Every line of the data that contains the string "contacts" must be copied.
*** MATERIALS PROVIDED ***
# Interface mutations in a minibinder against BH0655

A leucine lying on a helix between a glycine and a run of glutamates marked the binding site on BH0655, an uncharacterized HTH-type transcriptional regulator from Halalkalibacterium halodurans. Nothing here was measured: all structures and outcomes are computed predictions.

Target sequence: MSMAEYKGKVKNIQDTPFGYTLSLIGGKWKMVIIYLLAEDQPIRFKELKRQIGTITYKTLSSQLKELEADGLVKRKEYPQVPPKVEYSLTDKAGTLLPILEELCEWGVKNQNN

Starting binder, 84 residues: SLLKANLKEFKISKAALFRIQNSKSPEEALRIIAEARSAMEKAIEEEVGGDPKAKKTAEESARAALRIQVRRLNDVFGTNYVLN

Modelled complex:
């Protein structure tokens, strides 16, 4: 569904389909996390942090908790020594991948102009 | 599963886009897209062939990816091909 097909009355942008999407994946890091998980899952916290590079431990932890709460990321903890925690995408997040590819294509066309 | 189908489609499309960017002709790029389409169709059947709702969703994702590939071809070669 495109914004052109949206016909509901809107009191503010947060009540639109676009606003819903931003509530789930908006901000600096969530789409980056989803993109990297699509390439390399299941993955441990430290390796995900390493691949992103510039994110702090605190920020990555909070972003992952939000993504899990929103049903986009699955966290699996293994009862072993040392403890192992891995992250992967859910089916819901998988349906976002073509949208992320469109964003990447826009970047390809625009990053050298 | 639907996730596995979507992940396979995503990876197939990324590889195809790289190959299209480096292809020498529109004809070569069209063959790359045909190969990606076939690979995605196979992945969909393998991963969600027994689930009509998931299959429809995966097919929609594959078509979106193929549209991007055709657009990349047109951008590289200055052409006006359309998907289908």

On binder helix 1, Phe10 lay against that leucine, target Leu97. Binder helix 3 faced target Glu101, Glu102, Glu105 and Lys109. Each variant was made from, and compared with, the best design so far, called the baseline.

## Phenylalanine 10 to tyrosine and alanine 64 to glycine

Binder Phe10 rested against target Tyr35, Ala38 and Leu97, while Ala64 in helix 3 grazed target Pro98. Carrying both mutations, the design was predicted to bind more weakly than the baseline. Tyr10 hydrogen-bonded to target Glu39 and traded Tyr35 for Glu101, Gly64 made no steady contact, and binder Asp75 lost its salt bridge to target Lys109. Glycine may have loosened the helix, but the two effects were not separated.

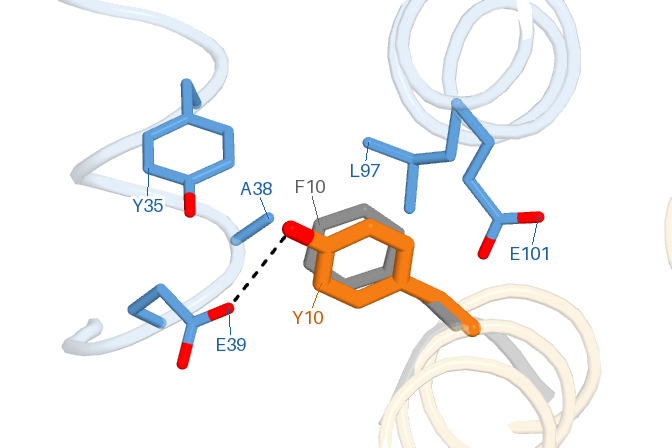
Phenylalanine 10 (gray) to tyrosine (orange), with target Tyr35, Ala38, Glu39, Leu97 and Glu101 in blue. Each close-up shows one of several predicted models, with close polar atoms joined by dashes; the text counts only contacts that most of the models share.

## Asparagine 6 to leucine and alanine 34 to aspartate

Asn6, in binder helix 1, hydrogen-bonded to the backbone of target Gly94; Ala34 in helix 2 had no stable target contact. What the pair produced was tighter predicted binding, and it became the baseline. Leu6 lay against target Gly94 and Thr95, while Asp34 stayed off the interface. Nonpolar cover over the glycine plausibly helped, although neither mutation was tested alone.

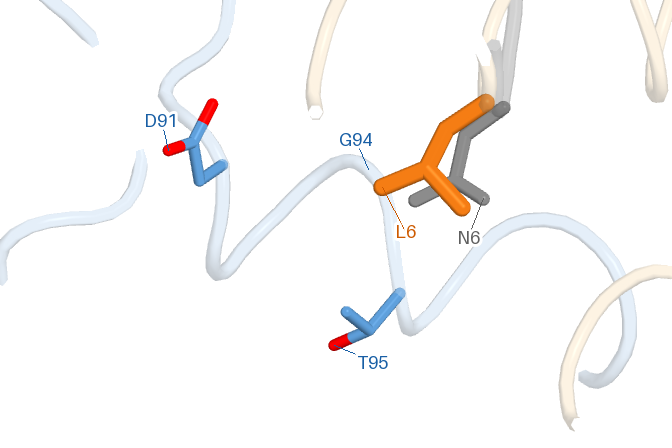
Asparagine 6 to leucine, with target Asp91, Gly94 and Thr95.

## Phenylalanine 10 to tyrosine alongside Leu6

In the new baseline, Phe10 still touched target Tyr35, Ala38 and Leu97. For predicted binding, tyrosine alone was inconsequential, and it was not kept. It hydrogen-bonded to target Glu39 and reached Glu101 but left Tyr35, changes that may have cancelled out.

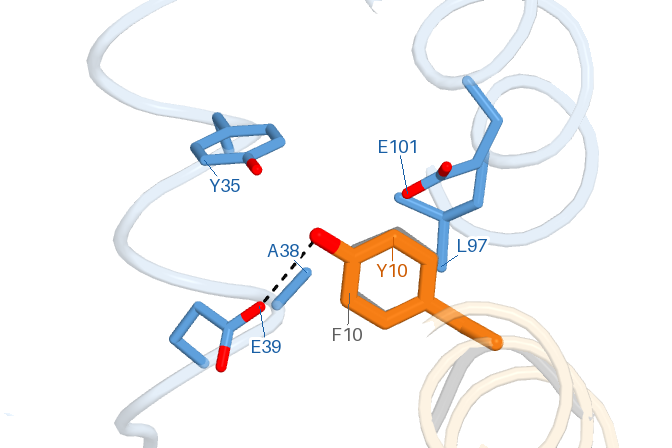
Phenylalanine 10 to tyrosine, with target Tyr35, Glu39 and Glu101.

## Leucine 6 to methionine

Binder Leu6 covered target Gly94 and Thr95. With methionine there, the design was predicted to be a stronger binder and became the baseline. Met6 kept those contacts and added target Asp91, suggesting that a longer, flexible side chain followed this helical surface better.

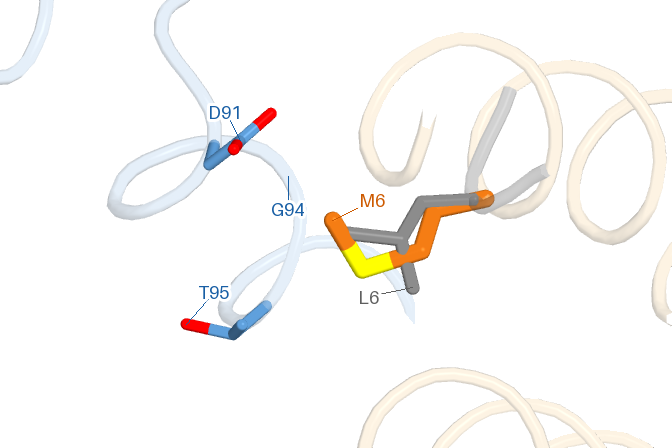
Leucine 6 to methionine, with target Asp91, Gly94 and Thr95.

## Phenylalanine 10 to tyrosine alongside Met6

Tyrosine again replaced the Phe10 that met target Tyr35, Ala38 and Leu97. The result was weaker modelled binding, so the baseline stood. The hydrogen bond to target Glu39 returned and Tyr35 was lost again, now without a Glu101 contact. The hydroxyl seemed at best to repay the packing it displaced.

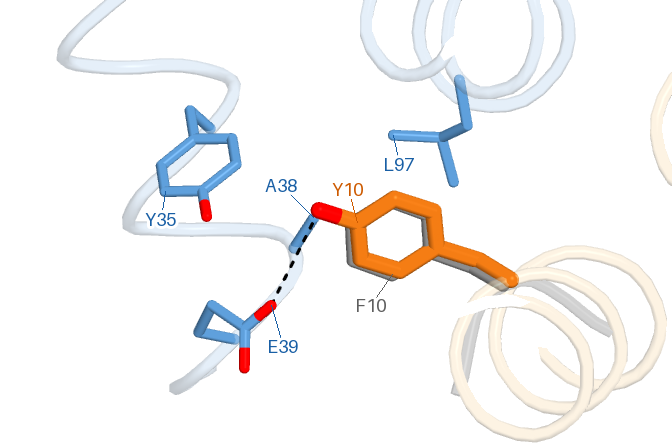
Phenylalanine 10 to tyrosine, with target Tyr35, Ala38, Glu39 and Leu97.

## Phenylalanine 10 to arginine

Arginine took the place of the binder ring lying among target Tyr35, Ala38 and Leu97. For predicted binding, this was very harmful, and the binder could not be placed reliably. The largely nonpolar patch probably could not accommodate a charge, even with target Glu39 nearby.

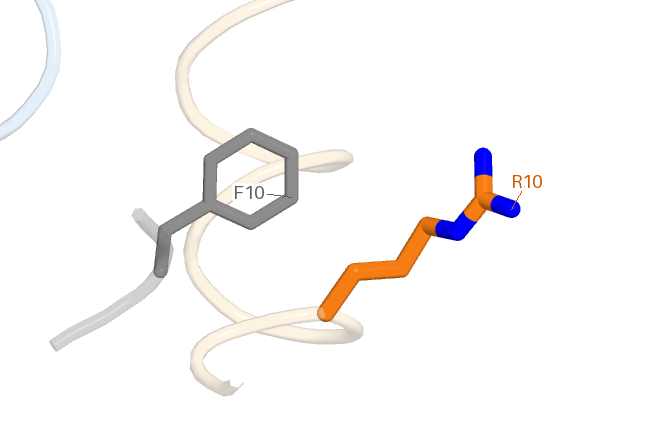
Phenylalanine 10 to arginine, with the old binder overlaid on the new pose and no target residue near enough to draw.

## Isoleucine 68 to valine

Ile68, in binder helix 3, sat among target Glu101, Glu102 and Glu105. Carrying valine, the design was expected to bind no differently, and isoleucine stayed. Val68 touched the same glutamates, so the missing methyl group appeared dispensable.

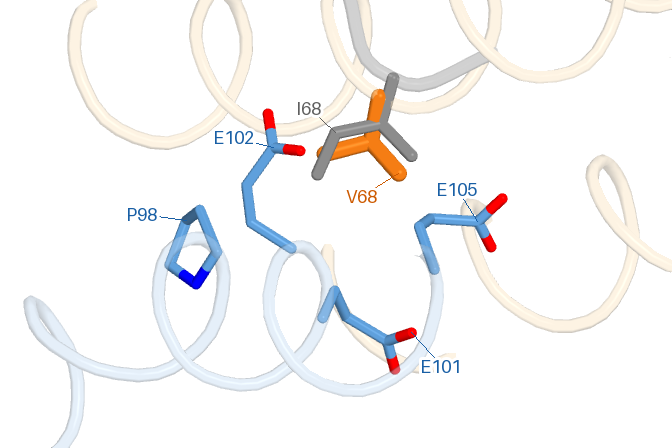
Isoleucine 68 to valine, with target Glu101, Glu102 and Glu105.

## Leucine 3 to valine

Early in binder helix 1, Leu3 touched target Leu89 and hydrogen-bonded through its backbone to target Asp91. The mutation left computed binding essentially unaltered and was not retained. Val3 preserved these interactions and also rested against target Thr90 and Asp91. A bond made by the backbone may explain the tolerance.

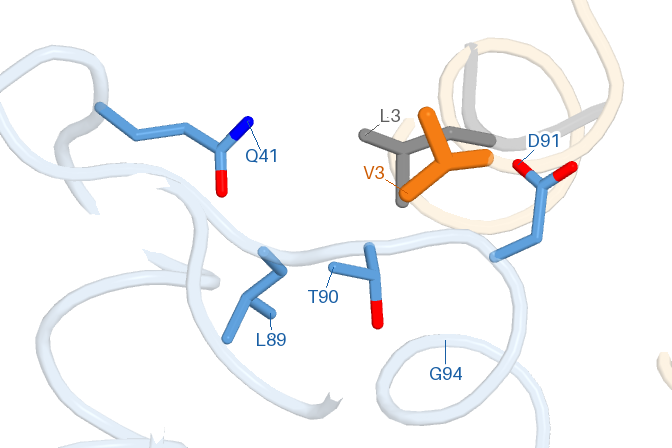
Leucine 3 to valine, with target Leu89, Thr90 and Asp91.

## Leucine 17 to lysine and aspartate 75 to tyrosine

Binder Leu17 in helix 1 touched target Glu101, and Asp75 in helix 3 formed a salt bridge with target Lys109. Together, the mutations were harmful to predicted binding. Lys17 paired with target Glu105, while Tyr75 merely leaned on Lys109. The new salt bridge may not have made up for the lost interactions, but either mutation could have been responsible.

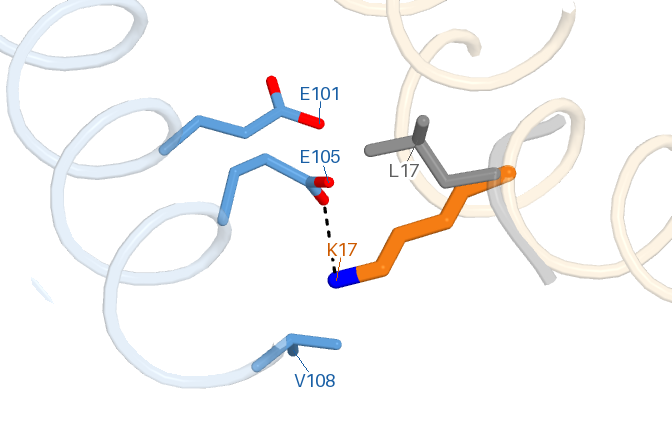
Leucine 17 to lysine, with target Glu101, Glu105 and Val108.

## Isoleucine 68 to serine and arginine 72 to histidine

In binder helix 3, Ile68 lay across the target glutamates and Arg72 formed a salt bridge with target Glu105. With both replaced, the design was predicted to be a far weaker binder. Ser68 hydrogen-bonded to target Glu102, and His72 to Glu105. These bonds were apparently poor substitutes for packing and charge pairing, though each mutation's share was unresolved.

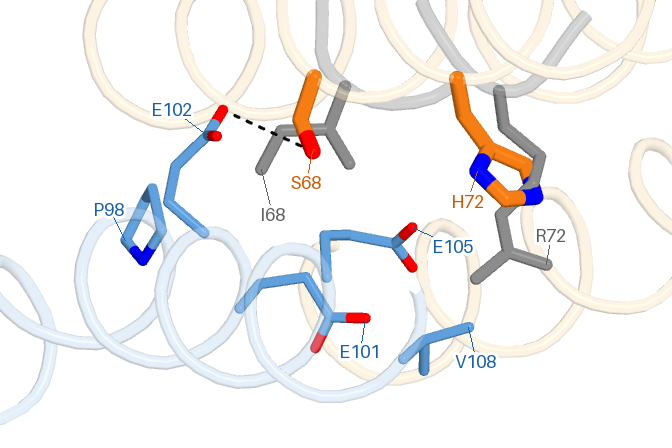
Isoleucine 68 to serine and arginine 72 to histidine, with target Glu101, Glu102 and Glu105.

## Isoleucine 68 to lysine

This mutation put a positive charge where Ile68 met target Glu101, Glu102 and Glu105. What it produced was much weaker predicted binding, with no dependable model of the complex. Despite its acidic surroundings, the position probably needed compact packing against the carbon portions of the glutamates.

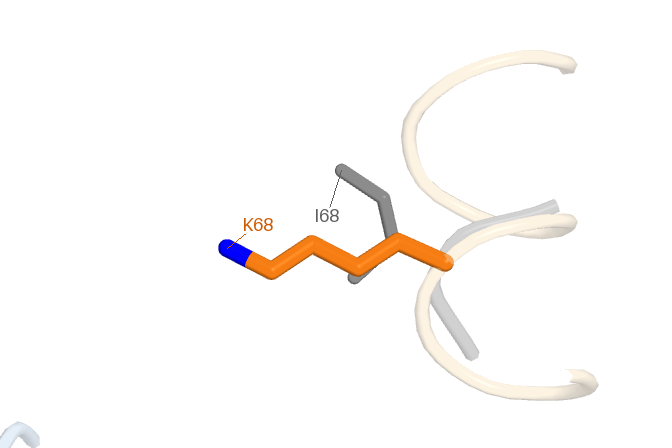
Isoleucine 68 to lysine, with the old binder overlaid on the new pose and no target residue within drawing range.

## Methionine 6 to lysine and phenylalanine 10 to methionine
*** End of MATERIALS PROVIDED ***
WRITTEN REPLY:
Phenylalanine 10 (gray) to tyrosine (orange), with target Tyr35, Ala38, Glu39, Leu97 and Glu101 in blue. Each close-up shows one of several predicted models, with close polar atoms joined by dashes; the text counts only contacts that most of the models share.
Binder Leu6 covered target Gly94 and Thr95. With methionine there, the design was predicted to be a stronger binder and became the baseline. Met6 kept those contacts and added target Asp91, suggesting that a longer, flexible side chain followed this helical surface better.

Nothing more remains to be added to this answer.